WORK TO COMPLETE: Range to output from the entries below: the line containing "The change p.Phe12Ile" through the line containing "The starting Fv". Set it down exactly, ends included, nothing else.

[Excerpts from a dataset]
┌──

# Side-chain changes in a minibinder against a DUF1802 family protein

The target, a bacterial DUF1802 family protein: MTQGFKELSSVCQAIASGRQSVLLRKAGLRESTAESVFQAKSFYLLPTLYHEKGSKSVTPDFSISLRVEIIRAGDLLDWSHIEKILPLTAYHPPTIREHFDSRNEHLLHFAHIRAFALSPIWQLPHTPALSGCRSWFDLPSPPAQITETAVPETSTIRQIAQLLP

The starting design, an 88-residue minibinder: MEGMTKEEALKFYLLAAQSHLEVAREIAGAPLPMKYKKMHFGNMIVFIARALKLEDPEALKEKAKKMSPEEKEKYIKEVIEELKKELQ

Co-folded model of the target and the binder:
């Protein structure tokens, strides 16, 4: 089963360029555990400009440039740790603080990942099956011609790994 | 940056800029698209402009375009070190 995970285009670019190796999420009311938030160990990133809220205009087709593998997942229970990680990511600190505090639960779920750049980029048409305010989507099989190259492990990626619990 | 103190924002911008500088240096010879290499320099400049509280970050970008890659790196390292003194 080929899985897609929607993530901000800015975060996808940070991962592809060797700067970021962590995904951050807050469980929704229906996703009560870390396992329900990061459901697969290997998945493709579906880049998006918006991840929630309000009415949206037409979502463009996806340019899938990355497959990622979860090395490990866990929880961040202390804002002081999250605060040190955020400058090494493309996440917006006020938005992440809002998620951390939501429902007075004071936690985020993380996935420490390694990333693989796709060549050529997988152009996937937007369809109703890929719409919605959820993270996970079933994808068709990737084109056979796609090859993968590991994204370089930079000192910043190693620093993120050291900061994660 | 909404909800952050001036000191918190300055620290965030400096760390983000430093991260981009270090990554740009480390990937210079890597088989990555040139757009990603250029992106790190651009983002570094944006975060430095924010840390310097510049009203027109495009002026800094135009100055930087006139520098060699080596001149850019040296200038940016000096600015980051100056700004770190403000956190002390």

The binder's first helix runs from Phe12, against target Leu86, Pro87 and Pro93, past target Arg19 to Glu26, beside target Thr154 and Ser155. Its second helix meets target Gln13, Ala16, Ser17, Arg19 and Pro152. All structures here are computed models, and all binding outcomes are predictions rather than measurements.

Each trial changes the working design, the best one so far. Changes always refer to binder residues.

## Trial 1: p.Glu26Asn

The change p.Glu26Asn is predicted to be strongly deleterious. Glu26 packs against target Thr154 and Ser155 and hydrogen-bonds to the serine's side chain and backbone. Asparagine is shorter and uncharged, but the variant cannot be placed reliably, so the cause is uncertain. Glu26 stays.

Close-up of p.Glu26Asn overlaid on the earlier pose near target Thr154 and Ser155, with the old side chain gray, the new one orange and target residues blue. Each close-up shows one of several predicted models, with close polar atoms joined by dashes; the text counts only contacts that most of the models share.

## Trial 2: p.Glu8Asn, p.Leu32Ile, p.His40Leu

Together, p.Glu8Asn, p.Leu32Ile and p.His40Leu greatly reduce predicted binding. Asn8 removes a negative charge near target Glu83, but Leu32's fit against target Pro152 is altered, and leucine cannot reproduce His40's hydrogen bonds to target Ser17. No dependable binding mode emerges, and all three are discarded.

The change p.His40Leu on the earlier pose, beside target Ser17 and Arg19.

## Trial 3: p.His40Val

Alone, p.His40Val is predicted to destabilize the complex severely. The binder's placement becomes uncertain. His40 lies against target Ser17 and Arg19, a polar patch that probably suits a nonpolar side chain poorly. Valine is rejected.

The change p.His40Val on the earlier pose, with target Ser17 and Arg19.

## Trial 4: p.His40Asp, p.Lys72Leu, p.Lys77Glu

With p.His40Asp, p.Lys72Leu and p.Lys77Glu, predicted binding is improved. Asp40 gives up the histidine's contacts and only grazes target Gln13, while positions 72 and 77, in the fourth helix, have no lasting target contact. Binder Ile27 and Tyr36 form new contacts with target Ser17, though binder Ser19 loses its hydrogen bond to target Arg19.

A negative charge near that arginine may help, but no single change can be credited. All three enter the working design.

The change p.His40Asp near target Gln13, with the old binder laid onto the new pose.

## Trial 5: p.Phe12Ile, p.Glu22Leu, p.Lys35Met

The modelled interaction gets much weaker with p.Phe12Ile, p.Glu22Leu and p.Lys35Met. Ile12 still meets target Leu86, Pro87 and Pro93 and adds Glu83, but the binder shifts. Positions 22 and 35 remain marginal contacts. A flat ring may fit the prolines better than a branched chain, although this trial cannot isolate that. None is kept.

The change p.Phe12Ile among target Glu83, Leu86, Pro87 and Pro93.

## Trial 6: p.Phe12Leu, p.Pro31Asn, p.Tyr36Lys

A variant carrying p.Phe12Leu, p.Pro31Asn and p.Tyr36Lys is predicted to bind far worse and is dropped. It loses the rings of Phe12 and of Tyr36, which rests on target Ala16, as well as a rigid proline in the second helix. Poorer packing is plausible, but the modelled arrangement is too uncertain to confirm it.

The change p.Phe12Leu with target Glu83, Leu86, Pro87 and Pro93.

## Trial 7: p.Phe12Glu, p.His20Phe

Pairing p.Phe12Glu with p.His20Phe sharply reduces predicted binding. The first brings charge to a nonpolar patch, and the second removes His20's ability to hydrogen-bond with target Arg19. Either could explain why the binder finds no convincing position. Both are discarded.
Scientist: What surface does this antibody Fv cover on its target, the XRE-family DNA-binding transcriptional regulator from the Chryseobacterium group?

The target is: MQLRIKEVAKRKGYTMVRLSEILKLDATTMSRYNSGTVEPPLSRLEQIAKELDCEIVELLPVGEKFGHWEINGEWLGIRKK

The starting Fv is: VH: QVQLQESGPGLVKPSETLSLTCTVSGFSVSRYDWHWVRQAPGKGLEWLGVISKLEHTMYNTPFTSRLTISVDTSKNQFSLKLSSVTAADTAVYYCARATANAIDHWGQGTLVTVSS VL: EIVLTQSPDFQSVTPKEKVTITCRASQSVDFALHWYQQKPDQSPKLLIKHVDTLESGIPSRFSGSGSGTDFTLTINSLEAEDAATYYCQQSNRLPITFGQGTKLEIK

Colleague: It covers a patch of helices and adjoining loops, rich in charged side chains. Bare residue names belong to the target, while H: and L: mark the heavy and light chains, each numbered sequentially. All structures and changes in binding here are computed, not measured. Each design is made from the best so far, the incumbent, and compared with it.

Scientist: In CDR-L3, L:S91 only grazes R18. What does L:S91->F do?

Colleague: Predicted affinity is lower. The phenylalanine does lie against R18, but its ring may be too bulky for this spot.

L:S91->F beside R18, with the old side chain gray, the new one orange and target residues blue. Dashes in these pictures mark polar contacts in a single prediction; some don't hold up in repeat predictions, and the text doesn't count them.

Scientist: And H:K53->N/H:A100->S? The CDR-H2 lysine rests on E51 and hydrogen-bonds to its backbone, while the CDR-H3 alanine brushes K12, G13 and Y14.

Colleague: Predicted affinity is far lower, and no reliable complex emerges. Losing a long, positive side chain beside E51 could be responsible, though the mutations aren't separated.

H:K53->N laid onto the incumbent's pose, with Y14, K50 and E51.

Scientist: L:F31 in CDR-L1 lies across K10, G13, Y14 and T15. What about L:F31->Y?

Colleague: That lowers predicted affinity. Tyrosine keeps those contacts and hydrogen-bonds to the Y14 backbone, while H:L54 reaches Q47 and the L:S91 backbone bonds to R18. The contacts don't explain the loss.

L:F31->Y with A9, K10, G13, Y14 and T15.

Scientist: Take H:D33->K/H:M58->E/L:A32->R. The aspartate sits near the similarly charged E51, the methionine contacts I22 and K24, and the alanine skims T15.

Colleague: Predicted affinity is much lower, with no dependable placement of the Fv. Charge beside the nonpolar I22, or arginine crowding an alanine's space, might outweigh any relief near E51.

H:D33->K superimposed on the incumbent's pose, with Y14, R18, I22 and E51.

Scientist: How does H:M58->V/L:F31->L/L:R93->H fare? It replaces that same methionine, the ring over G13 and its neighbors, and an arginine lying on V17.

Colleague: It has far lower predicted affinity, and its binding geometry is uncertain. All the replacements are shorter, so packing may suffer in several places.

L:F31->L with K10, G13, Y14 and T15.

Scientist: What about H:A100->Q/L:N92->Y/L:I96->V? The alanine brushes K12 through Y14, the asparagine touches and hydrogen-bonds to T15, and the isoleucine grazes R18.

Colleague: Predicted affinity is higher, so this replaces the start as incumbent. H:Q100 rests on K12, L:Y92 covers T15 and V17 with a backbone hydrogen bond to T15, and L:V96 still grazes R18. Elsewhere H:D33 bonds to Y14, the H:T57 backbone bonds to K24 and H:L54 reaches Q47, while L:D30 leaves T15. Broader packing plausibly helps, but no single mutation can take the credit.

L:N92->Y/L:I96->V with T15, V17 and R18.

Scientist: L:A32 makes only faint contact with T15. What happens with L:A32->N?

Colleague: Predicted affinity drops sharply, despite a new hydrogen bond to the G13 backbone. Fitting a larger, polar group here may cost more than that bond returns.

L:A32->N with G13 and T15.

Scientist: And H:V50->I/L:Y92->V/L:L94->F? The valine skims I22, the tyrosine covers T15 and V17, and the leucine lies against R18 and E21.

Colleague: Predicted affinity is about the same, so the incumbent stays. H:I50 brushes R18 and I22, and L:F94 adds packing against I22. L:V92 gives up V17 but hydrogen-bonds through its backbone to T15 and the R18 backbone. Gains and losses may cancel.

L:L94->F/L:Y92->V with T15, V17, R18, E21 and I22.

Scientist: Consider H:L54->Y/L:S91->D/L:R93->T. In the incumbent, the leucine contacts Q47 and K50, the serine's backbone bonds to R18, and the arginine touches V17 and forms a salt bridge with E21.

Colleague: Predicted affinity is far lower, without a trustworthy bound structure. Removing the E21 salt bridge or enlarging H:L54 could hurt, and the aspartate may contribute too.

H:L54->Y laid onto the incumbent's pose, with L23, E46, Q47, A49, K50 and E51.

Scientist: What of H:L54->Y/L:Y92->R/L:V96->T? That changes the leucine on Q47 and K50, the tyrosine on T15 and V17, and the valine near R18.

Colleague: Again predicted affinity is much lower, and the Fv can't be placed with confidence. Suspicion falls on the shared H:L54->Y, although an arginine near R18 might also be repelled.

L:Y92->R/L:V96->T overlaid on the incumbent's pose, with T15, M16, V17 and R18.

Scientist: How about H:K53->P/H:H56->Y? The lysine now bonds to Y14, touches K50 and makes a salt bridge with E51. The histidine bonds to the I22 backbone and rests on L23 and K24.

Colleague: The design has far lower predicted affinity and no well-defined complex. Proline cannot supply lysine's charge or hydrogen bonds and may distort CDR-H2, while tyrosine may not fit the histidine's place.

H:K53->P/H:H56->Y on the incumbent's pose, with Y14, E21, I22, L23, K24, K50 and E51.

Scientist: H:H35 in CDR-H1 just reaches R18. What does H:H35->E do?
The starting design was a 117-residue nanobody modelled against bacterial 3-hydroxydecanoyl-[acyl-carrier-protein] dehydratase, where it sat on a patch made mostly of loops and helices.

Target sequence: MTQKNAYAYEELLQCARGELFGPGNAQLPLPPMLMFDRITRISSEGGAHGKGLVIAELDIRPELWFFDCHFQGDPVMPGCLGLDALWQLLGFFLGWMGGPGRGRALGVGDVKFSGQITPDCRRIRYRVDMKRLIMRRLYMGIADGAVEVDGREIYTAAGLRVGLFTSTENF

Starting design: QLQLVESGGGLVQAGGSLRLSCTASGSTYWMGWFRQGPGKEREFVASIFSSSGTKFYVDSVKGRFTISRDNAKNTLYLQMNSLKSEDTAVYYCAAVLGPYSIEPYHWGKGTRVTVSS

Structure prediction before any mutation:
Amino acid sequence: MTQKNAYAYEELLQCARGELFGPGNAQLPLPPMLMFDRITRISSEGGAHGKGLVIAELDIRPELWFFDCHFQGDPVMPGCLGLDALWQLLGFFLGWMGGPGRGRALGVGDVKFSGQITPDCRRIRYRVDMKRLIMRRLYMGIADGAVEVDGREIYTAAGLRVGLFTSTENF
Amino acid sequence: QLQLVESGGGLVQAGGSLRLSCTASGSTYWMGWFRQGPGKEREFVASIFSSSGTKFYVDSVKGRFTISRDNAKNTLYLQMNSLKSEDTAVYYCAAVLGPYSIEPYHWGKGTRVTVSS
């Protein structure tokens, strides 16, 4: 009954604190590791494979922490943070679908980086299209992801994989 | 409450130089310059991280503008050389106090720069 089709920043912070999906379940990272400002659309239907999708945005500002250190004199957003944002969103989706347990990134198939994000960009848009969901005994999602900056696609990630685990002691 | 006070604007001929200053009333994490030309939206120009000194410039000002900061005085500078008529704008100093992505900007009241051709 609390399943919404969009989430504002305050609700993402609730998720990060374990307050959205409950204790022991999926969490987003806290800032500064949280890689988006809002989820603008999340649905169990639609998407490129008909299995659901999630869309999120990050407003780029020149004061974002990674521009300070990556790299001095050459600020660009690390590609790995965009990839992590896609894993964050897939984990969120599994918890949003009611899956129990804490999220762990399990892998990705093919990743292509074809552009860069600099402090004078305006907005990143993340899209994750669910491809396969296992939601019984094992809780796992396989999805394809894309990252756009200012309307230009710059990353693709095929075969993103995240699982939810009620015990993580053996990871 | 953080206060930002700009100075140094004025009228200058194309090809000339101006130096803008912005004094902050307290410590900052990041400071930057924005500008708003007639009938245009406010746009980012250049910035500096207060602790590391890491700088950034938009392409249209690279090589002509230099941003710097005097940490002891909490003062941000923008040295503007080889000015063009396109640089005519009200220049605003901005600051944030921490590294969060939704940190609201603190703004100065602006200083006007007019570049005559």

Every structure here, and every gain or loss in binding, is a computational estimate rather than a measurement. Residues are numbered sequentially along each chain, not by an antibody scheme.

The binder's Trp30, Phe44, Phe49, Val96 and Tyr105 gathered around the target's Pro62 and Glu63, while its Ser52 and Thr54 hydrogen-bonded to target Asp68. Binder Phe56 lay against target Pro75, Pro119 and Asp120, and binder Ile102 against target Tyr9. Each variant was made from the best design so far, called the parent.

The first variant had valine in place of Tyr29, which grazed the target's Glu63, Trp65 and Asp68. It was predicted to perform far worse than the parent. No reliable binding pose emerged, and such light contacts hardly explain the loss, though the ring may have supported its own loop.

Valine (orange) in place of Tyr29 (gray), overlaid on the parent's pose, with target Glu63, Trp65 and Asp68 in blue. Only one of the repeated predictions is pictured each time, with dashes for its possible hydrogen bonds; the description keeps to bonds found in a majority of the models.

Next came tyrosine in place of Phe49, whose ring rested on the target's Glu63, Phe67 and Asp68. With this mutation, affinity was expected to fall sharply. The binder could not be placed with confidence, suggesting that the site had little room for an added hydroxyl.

└──

ANSWER:
The change p.Phe12Ile among target Glu83, Leu86, Pro87 and Pro93.

## Trial 6: p.Phe12Leu, p.Pro31Asn, p.Tyr36Lys

A variant carrying p.Phe12Leu, p.Pro31Asn and p.Tyr36Lys is predicted to bind far worse and is dropped. It loses the rings of Phe12 and of Tyr36, which rests on target Ala16, as well as a rigid proline in the second helix. Poorer packing is plausible, but the modelled arrangement is too uncertain to confirm it.

The change p.Phe12Leu with target Glu83, Leu86, Pro87 and Pro93.

## Trial 7: p.Phe12Glu, p.His20Phe

Pairing p.Phe12Glu with p.His20Phe sharply reduces predicted binding. The first brings charge to a nonpolar patch, and the second removes His20's ability to hydrogen-bond with target Arg19. Either could explain why the binder finds no convincing position. Both are discarded.
Scientist: What surface does this antibody Fv cover on its target, the XRE-family DNA-binding transcriptional regulator from the Chryseobacterium group?

The target is: MQLRIKEVAKRKGYTMVRLSEILKLDATTMSRYNSGTVEPPLSRLEQIAKELDCEIVELLPVGEKFGHWEINGEWLGIRKK

The starting Fv is: VH: QVQLQESGPGLVKPSETLSLTCTVSGFSVSRYDWHWVRQAPGKGLEWLGVISKLEHTMYNTPFTSRLTISVDTSKNQFSLKLSSVTAADTAVYYCARATANAIDHWGQGTLVTVSS VL: EIVLTQSPDFQSVTPKEKVTITCRASQSVDFALHWYQQKPDQSPKLLIKHVDTLESGIPSRFSGSGSGTDFTLTINSLEAEDAATYYCQQSNRLPITFGQGTKLEIK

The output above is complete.